KJUN was sold in 1956 to Lynn Thomas, general manager of a station at Coquille, for $50,000, with Lieser continuing on as manager. Thomas owned the station for less than two years before selling KJUN to Orlo M. Bagley of Cottage Grove, who had previously bought KSGA in Cottage Grove and changed its call letters to KOMB. Bagley relaunched KJUN as KPRB with a new program lineup at the beginning of June 1958.

Bagley did not own the station long: he sold it in 1959 to Donald and Rita Anderson. In 1963, the Andersons were approved to upgrade the station to broadcast with 1,000 watts during daytime hours. However, when Don Anderson was named the fire chief of Redmond in 1967, he announced his intention to sell KPRB to devote himself to his new duties. That sale would take two years, and two attempts, to be finalized. In August 1968, the Andersons filed to sell the station to William and Willa Miller; the Federal Communications Commission approved the application in February 1969, but the purchase was not consummated. Instead, that August, KPRB was sold to Richard Ernest Combs.

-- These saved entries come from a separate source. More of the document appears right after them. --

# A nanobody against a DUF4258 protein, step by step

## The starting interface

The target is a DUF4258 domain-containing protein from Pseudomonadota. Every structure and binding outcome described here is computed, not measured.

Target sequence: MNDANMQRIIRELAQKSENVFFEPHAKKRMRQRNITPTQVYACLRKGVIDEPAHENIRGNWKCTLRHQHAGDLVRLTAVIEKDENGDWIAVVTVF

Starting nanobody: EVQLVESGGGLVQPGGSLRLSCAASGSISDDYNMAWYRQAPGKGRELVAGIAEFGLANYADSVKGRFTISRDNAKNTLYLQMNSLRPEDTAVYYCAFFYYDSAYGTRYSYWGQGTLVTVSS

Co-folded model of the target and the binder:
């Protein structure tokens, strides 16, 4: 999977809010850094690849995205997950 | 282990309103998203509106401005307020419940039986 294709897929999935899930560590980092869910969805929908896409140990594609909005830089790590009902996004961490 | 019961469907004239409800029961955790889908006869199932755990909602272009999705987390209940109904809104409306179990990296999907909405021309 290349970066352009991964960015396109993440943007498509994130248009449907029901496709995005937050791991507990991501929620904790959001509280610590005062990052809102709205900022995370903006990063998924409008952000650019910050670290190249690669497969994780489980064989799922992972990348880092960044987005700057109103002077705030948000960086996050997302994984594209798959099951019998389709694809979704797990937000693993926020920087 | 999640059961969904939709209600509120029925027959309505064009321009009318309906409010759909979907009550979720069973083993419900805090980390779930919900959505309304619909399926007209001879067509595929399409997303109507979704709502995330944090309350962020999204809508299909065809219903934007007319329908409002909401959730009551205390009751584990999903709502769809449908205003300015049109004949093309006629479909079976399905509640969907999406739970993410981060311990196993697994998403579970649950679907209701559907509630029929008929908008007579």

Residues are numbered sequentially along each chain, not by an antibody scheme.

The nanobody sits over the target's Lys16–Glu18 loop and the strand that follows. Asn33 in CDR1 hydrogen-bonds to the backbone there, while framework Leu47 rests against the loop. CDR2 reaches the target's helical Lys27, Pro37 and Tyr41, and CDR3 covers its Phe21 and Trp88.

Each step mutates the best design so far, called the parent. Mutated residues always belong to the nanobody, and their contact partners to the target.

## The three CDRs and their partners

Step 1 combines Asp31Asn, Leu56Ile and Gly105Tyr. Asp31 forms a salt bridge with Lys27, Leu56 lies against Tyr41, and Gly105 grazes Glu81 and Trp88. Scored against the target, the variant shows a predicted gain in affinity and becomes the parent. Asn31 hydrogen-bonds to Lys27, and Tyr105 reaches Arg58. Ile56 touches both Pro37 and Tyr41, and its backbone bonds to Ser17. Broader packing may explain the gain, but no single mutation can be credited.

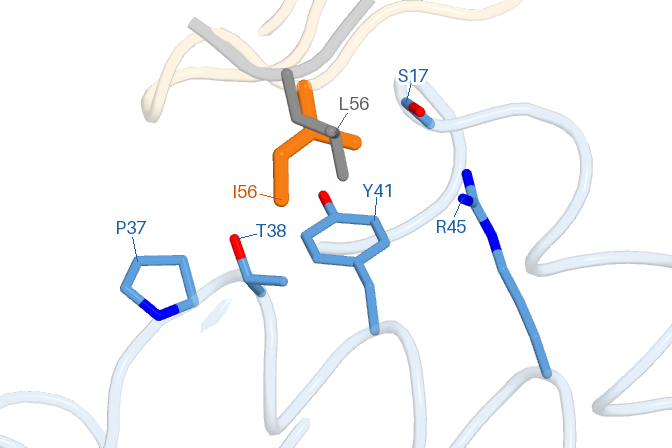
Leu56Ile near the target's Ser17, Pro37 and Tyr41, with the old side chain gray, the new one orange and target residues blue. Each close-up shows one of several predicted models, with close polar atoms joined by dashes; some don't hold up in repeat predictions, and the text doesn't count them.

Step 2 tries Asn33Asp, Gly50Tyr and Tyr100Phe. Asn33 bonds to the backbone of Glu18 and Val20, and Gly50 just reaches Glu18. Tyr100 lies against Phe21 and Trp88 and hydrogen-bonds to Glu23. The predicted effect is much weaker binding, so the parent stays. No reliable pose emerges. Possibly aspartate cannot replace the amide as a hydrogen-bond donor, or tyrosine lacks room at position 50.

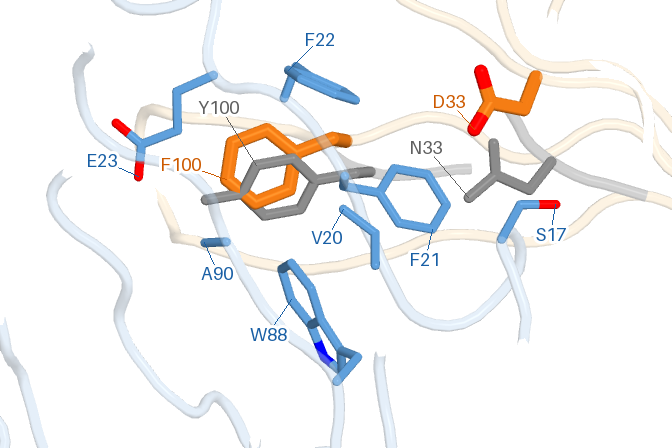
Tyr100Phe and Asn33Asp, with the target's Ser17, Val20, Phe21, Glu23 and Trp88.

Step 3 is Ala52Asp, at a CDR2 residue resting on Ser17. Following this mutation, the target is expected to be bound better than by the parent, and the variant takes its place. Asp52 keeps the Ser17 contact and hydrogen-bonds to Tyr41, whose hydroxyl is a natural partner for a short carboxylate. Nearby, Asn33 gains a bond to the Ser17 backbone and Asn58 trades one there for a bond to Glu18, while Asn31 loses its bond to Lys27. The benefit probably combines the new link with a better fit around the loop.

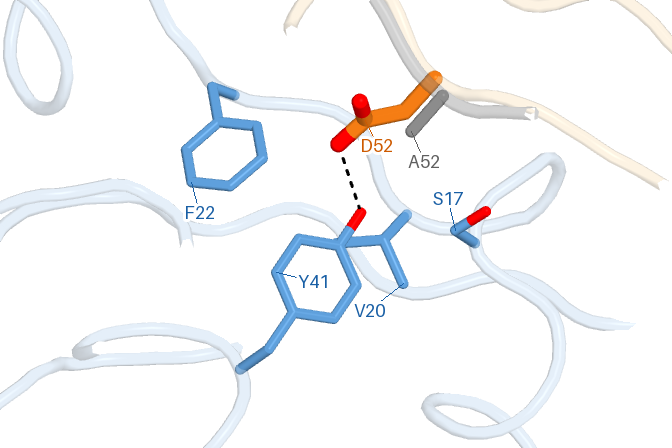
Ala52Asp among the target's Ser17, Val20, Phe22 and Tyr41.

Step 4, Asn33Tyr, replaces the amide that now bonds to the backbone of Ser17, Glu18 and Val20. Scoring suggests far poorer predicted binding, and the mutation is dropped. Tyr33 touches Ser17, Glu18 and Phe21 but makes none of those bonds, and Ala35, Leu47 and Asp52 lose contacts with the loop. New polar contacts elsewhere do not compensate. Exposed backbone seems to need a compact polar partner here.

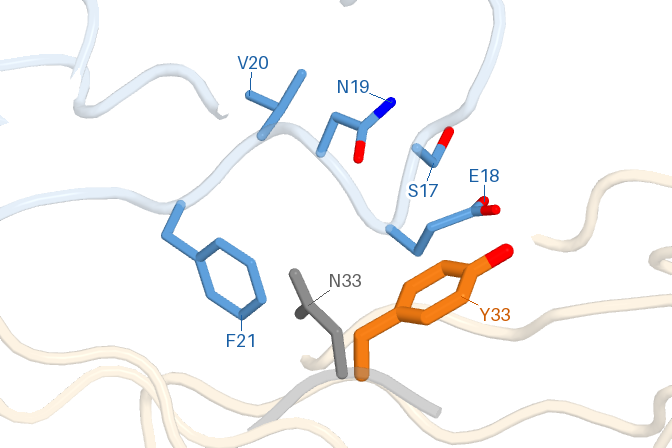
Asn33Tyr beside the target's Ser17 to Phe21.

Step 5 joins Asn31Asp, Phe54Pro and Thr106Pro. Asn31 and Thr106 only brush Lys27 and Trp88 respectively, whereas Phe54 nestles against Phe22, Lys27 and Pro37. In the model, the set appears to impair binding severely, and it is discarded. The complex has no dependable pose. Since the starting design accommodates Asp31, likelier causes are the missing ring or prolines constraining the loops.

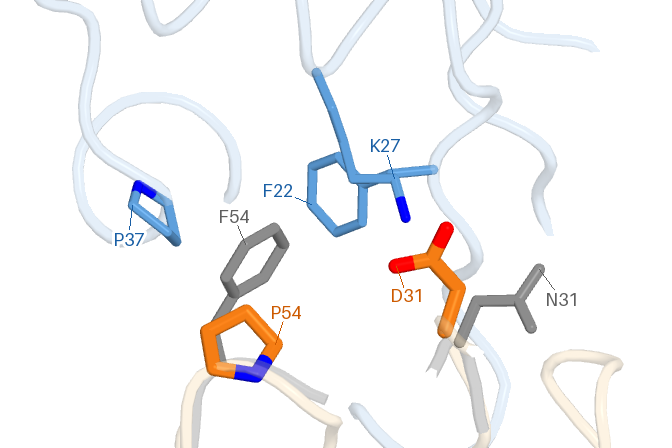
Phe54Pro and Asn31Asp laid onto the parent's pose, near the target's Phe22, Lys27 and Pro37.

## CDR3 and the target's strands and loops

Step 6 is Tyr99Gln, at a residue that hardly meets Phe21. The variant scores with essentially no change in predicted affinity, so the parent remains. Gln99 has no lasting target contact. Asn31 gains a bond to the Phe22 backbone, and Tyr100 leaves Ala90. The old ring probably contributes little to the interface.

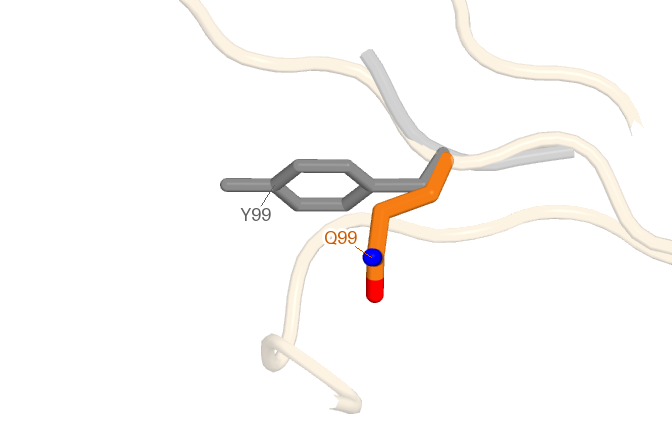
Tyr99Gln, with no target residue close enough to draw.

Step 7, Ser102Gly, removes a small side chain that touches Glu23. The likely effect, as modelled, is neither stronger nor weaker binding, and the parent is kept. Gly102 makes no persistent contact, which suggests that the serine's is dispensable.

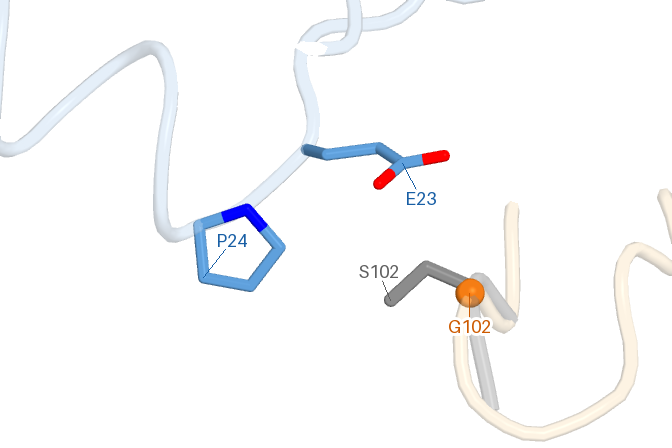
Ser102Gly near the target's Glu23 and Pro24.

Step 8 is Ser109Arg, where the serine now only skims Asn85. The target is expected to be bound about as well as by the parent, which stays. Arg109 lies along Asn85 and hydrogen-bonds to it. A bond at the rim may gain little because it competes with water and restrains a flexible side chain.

In 1974, Combs filed to sell the station to Big Sky Broadcasters, which was majority-owned by Ron Post of Albany; by this time, KPRB was a country music station. Combs cited health reasons as his reason to sell KPRB. Three years later, BBS Communications, owned by KPRB general manager William A. Moller, acquired Big Sky Broadcasters for $70,000. The ownership carousel that had characterized KPRB throughout its history spun again when California Oregon Broadcasting acquired the station in 1980. The next year, however, family problems inside the Smullin family prompted the company to be split, with Donald E. Smullin acquiring Klamath Falls television station KOTI, KLOO-AM-FM in Corvallis, and KPRB.
BBS had applied for the 92.7 FM allotment for Redmond in 1980, but its bid was dismissed that May; the station went on the air February 4, 1981 as Contemporary Christian outlet KSBC, owned by the Sonshine Broadcasting Company. However, KSBC was sold twice in 1982, the second time to Donald E. Smullin's Bachelor Broadcasting Corporation for a total of $121,000. It became KPRB-FM on August 10, 1982, and the two stations formed a full-time country simulcast. Smullin owned KPRB-AM-FM until 1989, when the stations were sold to Redmond Broadcasting Group, controlled by Donald McCoun, for $500,000; under McCoun, KPRB-FM changed its call letters to KSJJ. McCoun sold KPRB and KSJJ for $710,000 to Stewart Broadcasting in 1992.

Stewart closed KPRB AM in 1994 as a direct result of its acquisition of Bend stations KGRL and KXIQ for $975,000. FCC ownership limits of the time required KPRB to be divested to complete the acquisition. KPRB was taken silent, and its license deleted, on August 1, 1994.